## RECORDS FOR PROCESSING

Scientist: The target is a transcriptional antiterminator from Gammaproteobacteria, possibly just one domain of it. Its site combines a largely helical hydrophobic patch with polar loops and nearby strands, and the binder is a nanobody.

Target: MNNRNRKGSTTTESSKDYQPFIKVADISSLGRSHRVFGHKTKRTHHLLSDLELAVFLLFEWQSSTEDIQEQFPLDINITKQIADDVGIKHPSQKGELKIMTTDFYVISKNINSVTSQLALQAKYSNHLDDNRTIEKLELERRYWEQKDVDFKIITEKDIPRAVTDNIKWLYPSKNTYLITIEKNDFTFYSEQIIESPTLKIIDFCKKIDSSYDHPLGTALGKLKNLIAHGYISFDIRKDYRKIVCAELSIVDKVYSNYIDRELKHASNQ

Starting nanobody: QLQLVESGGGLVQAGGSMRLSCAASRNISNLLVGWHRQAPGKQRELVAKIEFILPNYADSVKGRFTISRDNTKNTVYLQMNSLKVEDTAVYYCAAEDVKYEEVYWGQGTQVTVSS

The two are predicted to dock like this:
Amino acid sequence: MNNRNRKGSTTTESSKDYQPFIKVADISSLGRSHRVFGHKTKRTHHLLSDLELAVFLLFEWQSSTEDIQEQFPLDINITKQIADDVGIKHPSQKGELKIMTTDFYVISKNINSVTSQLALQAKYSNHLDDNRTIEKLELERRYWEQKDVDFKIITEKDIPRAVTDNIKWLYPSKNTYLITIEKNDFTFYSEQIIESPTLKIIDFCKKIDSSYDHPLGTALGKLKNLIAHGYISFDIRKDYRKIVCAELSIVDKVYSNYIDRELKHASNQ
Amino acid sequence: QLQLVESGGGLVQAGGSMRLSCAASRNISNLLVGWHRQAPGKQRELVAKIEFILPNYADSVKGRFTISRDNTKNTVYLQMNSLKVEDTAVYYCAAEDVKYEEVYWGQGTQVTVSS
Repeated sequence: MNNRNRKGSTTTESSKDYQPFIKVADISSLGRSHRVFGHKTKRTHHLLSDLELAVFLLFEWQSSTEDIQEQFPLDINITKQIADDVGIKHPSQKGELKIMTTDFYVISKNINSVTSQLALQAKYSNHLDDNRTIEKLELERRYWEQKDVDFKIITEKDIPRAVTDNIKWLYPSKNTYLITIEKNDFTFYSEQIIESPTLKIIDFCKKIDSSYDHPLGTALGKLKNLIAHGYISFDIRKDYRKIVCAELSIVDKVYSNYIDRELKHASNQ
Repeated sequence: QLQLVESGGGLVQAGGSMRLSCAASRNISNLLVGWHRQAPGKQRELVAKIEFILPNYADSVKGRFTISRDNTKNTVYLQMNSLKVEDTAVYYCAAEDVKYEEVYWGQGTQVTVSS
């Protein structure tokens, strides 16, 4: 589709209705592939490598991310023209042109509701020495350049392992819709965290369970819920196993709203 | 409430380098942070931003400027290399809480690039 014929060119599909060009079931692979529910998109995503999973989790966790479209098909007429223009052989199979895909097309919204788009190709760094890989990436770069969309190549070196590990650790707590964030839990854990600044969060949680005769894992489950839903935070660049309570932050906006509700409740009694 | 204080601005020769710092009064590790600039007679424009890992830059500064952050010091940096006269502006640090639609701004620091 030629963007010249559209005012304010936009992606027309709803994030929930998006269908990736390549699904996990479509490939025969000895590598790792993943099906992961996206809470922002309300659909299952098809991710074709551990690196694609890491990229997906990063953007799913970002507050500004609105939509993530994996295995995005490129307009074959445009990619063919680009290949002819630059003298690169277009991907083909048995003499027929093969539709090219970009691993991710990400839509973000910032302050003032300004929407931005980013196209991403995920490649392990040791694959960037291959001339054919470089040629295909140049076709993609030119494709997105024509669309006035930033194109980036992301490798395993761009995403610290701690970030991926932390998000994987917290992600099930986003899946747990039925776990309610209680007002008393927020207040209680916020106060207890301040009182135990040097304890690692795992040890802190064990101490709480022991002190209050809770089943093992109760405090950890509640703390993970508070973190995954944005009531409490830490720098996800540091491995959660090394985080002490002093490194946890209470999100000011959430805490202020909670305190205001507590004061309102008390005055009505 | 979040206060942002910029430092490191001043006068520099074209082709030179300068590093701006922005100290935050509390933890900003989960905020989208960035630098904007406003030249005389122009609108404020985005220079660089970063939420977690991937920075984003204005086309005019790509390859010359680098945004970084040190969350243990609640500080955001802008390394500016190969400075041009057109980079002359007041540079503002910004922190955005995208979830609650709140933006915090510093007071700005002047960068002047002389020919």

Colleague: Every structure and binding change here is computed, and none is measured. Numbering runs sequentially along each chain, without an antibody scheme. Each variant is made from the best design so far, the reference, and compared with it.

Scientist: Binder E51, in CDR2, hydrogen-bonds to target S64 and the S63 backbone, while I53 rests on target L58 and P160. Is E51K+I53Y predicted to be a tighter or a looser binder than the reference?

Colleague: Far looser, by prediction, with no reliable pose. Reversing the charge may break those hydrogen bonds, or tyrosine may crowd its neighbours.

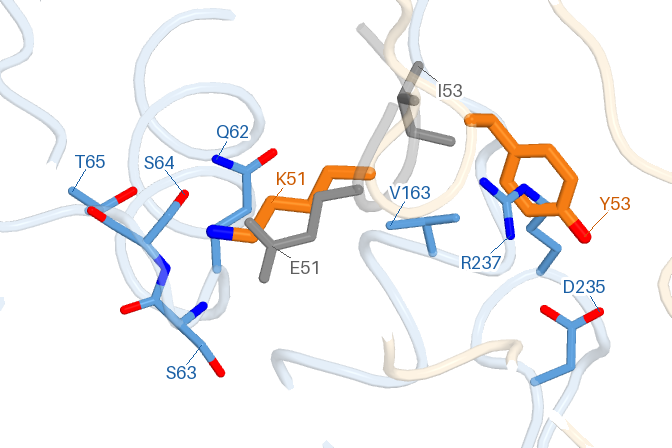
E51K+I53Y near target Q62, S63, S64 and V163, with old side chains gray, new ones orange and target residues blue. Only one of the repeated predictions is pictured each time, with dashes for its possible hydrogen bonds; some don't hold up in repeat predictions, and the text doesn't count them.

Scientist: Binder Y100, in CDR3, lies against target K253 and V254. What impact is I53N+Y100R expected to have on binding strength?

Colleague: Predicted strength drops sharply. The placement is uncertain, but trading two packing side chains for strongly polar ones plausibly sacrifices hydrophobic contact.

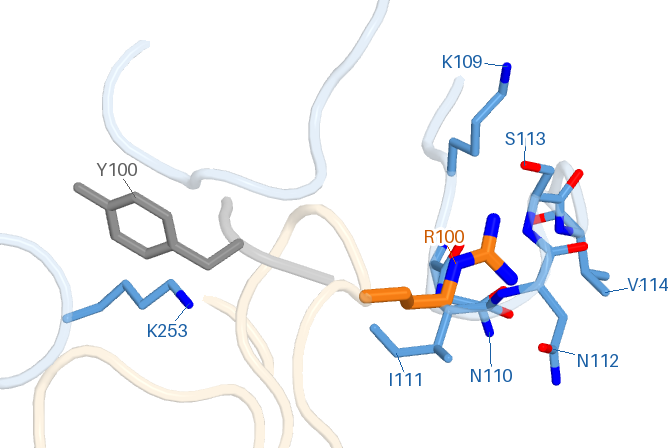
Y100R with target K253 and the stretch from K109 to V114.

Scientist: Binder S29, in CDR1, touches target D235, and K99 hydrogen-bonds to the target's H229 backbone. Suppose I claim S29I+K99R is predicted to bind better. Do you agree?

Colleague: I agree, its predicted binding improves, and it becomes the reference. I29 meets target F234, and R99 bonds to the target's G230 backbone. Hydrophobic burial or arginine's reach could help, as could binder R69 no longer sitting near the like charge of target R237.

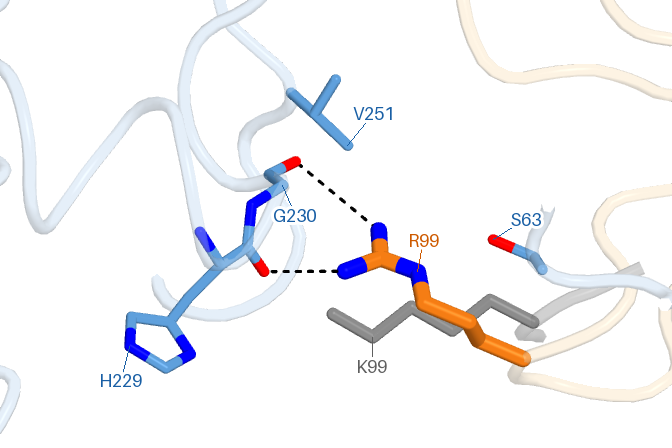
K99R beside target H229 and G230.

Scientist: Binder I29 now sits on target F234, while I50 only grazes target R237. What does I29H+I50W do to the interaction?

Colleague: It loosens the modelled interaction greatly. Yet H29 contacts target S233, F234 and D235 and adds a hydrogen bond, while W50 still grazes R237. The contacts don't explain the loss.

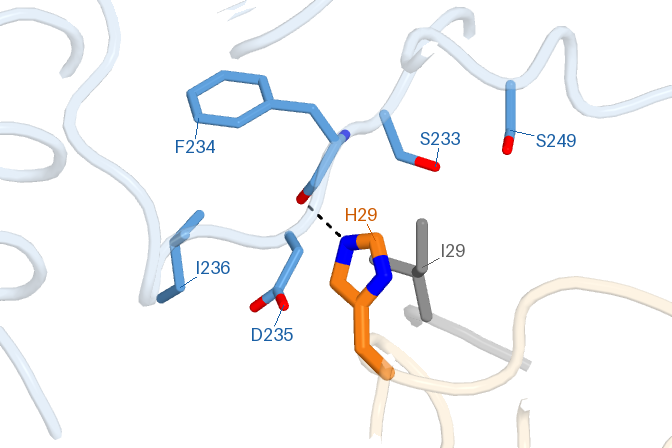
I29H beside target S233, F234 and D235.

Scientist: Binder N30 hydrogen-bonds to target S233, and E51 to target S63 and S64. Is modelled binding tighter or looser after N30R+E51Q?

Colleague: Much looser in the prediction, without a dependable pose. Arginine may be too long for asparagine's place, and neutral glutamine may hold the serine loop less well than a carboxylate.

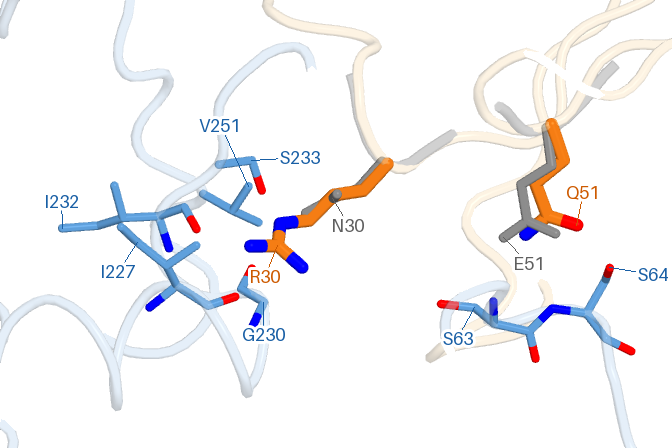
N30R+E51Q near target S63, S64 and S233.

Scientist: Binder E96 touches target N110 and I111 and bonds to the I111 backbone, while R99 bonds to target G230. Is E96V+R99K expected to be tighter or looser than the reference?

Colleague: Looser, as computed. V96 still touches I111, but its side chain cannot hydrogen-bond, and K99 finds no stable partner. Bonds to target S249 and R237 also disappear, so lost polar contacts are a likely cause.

--

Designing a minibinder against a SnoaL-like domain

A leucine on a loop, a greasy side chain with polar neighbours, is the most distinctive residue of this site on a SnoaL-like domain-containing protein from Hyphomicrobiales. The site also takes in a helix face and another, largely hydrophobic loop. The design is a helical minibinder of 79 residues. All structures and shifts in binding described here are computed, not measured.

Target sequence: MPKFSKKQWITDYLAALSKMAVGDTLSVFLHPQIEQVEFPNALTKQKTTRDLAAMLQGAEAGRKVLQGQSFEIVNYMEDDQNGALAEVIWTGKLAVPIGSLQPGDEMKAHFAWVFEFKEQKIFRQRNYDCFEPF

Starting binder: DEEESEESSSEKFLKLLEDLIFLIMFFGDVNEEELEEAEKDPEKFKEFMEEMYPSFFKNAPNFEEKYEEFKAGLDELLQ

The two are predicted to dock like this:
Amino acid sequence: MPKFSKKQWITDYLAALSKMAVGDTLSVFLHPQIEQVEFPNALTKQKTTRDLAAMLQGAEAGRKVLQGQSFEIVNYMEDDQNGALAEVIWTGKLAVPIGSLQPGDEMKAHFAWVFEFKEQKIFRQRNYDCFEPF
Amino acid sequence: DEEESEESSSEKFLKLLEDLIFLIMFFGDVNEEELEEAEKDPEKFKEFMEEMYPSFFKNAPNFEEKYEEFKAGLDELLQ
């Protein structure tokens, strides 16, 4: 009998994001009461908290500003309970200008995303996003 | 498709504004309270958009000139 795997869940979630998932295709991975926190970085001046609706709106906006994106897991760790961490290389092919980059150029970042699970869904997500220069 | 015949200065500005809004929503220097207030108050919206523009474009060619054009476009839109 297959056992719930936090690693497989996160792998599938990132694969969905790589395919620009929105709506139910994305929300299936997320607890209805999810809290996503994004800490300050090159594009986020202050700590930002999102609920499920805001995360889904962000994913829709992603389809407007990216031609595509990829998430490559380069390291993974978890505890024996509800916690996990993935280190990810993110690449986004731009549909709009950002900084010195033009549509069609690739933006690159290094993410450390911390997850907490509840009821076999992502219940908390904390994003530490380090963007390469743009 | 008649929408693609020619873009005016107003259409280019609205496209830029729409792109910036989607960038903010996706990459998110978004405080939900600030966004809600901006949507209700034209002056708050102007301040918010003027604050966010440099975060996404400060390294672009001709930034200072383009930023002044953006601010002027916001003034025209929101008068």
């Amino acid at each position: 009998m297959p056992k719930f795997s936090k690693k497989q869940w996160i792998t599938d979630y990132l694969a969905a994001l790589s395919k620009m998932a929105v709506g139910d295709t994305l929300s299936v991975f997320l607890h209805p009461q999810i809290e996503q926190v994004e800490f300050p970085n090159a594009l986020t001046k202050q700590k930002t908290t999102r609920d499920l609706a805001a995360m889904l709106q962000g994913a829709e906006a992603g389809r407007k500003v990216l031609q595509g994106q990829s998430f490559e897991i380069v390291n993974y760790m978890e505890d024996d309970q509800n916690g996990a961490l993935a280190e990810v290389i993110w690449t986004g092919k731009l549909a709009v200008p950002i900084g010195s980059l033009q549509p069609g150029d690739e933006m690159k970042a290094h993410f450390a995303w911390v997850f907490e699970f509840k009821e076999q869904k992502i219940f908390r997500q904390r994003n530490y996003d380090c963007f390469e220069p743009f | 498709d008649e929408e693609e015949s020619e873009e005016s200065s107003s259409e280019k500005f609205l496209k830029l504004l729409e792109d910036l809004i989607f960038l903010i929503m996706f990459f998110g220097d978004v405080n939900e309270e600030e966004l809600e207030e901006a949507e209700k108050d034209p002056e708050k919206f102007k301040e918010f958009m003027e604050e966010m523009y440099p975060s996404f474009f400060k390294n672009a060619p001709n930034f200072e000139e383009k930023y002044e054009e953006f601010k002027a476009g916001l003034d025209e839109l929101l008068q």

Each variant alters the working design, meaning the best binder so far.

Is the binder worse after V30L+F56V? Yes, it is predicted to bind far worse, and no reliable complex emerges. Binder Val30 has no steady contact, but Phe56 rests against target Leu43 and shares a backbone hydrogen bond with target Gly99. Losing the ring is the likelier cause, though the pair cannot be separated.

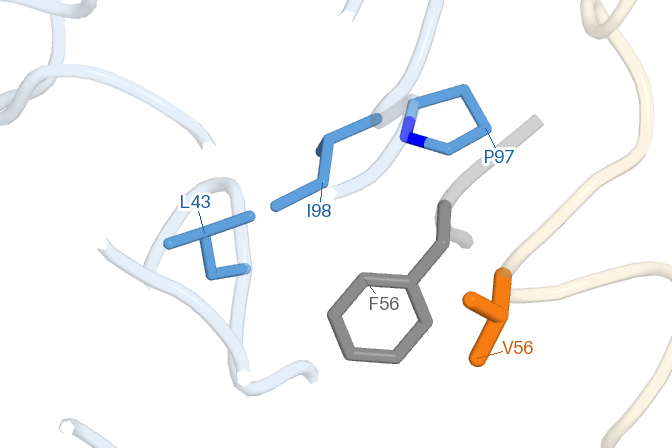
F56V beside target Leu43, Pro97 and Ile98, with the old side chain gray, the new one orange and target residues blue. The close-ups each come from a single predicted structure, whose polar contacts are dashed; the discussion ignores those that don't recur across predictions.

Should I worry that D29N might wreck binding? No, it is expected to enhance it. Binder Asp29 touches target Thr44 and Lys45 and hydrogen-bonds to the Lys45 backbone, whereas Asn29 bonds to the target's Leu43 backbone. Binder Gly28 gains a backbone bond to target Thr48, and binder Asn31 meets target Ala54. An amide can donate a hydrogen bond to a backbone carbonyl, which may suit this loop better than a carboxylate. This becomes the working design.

...

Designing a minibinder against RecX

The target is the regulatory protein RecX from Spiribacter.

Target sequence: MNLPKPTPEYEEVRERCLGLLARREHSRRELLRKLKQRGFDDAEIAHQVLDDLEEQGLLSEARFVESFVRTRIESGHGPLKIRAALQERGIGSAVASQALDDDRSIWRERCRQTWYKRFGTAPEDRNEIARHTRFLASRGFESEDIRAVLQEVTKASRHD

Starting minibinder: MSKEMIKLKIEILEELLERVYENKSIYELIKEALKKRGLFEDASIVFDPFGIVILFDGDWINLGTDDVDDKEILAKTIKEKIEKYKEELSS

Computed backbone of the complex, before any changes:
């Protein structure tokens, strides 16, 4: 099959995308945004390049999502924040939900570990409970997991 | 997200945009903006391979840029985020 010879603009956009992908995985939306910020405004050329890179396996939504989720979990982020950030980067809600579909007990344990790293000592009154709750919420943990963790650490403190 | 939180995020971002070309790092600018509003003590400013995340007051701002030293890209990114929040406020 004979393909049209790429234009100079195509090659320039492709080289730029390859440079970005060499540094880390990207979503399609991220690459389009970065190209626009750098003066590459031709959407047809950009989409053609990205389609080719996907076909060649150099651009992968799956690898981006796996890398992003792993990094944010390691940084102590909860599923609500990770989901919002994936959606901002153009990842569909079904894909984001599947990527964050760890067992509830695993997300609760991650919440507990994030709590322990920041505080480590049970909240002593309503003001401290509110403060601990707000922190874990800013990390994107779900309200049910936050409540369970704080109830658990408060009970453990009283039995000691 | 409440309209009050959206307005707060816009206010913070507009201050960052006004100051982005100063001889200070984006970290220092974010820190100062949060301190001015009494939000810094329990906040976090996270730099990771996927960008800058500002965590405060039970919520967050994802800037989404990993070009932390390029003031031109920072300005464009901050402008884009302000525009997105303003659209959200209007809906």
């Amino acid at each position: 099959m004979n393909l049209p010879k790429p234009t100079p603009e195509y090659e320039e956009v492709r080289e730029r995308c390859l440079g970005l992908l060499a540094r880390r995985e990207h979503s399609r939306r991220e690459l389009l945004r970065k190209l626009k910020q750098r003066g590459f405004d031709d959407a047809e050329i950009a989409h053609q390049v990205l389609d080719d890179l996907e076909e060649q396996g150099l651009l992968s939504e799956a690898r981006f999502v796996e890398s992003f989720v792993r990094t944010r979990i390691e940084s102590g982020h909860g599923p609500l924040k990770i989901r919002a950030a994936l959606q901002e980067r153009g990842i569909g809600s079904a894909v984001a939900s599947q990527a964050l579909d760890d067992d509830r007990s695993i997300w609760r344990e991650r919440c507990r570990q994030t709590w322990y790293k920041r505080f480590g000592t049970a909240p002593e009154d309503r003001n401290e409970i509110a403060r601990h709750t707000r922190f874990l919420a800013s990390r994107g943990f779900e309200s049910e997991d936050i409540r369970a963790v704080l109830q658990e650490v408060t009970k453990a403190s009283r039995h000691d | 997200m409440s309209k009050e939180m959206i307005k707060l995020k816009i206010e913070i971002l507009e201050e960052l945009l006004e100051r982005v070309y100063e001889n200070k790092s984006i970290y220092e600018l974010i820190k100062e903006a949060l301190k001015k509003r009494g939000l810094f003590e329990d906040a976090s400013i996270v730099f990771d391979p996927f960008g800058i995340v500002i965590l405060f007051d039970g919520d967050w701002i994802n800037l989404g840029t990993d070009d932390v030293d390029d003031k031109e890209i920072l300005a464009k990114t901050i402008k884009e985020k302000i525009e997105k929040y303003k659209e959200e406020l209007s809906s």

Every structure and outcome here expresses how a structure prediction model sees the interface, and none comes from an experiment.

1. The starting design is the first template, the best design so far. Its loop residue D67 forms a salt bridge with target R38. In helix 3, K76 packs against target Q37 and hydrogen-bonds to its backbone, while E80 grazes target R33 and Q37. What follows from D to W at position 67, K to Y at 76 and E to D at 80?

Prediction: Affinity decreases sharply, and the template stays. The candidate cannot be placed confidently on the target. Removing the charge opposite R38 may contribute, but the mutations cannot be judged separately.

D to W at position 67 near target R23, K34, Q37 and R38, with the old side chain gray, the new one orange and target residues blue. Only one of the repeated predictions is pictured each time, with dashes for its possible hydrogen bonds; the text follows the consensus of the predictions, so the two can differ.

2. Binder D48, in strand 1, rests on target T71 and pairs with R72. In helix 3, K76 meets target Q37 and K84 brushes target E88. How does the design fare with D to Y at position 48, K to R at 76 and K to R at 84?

## INSTRUCTIONS FOR THE TASK
In the entries above, find each line with "tighter" and list it.

## ANSWER AREA
Scientist: Binder E51, in CDR2, hydrogen-bonds to target S64 and the S63 backbone, while I53 rests on target L58 and P160. Is E51K+I53Y predicted to be a tighter or a looser binder than the reference?
Scientist: Binder N30 hydrogen-bonds to target S233, and E51 to target S63 and S64. Is modelled binding tighter or looser after N30R+E51Q?
Scientist: Binder E96 touches target N110 and I111 and bonds to the I111 backbone, while R99 bonds to target G230. Is E96V+R99K expected to be tighter or looser than the reference?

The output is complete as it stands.